**Task to complete:** Report each line from the records where the string "model" turns up.

**Given data:**
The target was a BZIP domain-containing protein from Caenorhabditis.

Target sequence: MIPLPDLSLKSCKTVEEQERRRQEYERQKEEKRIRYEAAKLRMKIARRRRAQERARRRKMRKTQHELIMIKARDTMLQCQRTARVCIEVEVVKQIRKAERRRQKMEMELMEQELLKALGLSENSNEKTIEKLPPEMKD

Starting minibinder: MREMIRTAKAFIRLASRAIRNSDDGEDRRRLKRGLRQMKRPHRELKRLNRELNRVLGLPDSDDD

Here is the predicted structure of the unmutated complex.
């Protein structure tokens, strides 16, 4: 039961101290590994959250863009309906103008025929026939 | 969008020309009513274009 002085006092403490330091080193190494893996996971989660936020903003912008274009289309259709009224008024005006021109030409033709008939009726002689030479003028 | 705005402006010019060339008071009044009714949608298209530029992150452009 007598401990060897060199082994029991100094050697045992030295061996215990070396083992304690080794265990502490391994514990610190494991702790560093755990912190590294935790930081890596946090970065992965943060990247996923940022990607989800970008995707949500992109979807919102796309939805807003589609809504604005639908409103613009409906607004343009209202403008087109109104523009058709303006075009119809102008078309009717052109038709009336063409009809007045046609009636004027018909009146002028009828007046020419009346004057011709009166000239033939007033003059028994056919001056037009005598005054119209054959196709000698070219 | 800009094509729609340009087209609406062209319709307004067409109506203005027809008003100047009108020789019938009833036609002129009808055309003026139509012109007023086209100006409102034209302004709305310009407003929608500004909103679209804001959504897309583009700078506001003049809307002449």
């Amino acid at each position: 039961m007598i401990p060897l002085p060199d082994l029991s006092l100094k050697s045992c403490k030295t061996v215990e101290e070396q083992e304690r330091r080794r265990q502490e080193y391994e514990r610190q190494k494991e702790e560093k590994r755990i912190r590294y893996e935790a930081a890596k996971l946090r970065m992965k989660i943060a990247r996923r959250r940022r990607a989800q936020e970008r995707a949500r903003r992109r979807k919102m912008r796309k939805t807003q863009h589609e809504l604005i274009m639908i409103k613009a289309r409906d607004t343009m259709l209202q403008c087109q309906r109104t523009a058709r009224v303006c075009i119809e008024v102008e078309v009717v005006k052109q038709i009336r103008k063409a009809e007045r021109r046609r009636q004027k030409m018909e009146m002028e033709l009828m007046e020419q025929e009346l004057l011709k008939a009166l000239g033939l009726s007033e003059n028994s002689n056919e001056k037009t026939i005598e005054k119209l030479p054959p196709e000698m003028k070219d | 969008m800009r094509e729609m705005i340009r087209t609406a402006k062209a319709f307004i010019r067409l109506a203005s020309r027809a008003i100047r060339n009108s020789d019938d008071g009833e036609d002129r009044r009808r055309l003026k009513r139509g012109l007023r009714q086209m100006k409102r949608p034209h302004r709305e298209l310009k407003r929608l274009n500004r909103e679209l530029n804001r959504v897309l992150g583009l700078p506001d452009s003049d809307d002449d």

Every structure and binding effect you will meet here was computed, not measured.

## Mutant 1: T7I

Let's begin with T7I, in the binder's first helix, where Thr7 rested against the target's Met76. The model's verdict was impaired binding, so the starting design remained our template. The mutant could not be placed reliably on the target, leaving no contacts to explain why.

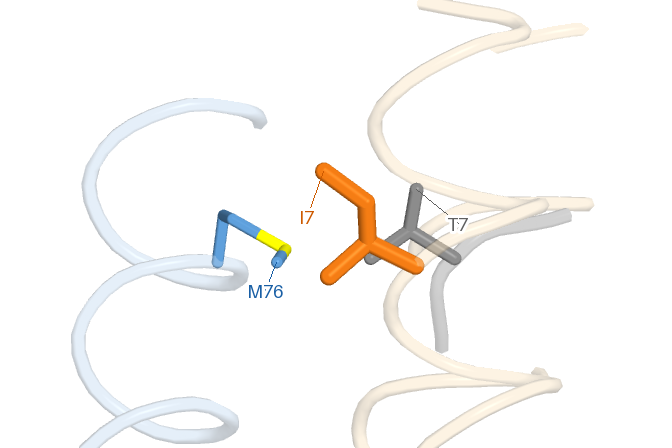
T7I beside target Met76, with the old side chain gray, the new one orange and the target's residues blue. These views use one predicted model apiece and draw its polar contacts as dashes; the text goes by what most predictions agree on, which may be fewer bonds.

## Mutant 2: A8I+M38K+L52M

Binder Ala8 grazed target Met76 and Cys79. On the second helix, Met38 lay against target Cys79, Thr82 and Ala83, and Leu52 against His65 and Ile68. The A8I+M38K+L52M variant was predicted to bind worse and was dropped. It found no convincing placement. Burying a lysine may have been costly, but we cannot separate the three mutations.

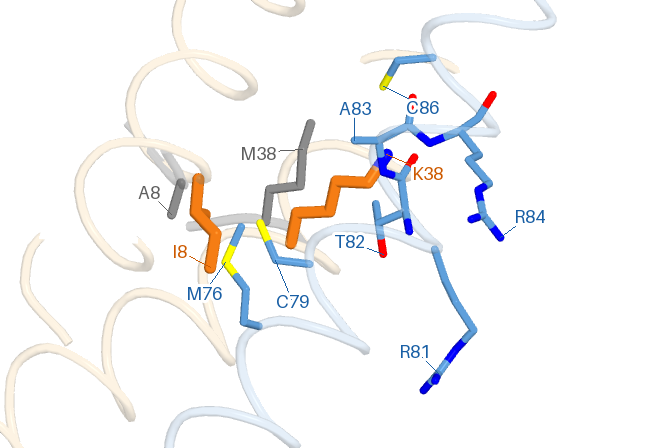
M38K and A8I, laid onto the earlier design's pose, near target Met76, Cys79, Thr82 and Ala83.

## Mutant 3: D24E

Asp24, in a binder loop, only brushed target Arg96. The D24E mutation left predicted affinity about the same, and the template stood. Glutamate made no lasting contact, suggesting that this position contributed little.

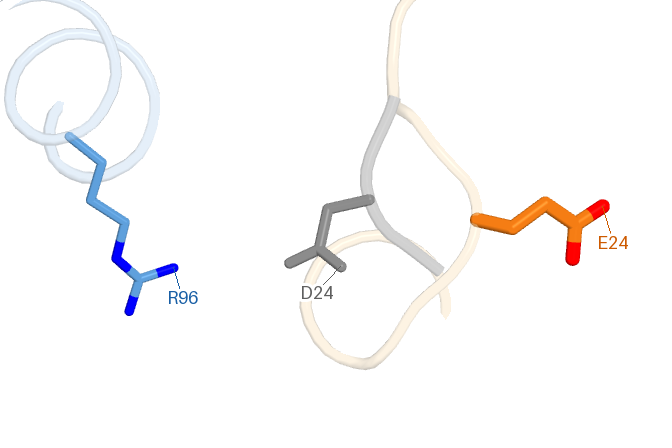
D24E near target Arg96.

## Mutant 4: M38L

**Answer to this exercise:**
Let's begin with T7I, in the binder's first helix, where Thr7 rested against the target's Met76. The model's verdict was impaired binding, so the starting design remained our template. The mutant could not be placed reliably on the target, leaving no contacts to explain why.
T7I beside target Met76, with the old side chain gray, the new one orange and the target's residues blue. These views use one predicted model apiece and draw its polar contacts as dashes; the text goes by what most predictions agree on, which may be fewer bonds.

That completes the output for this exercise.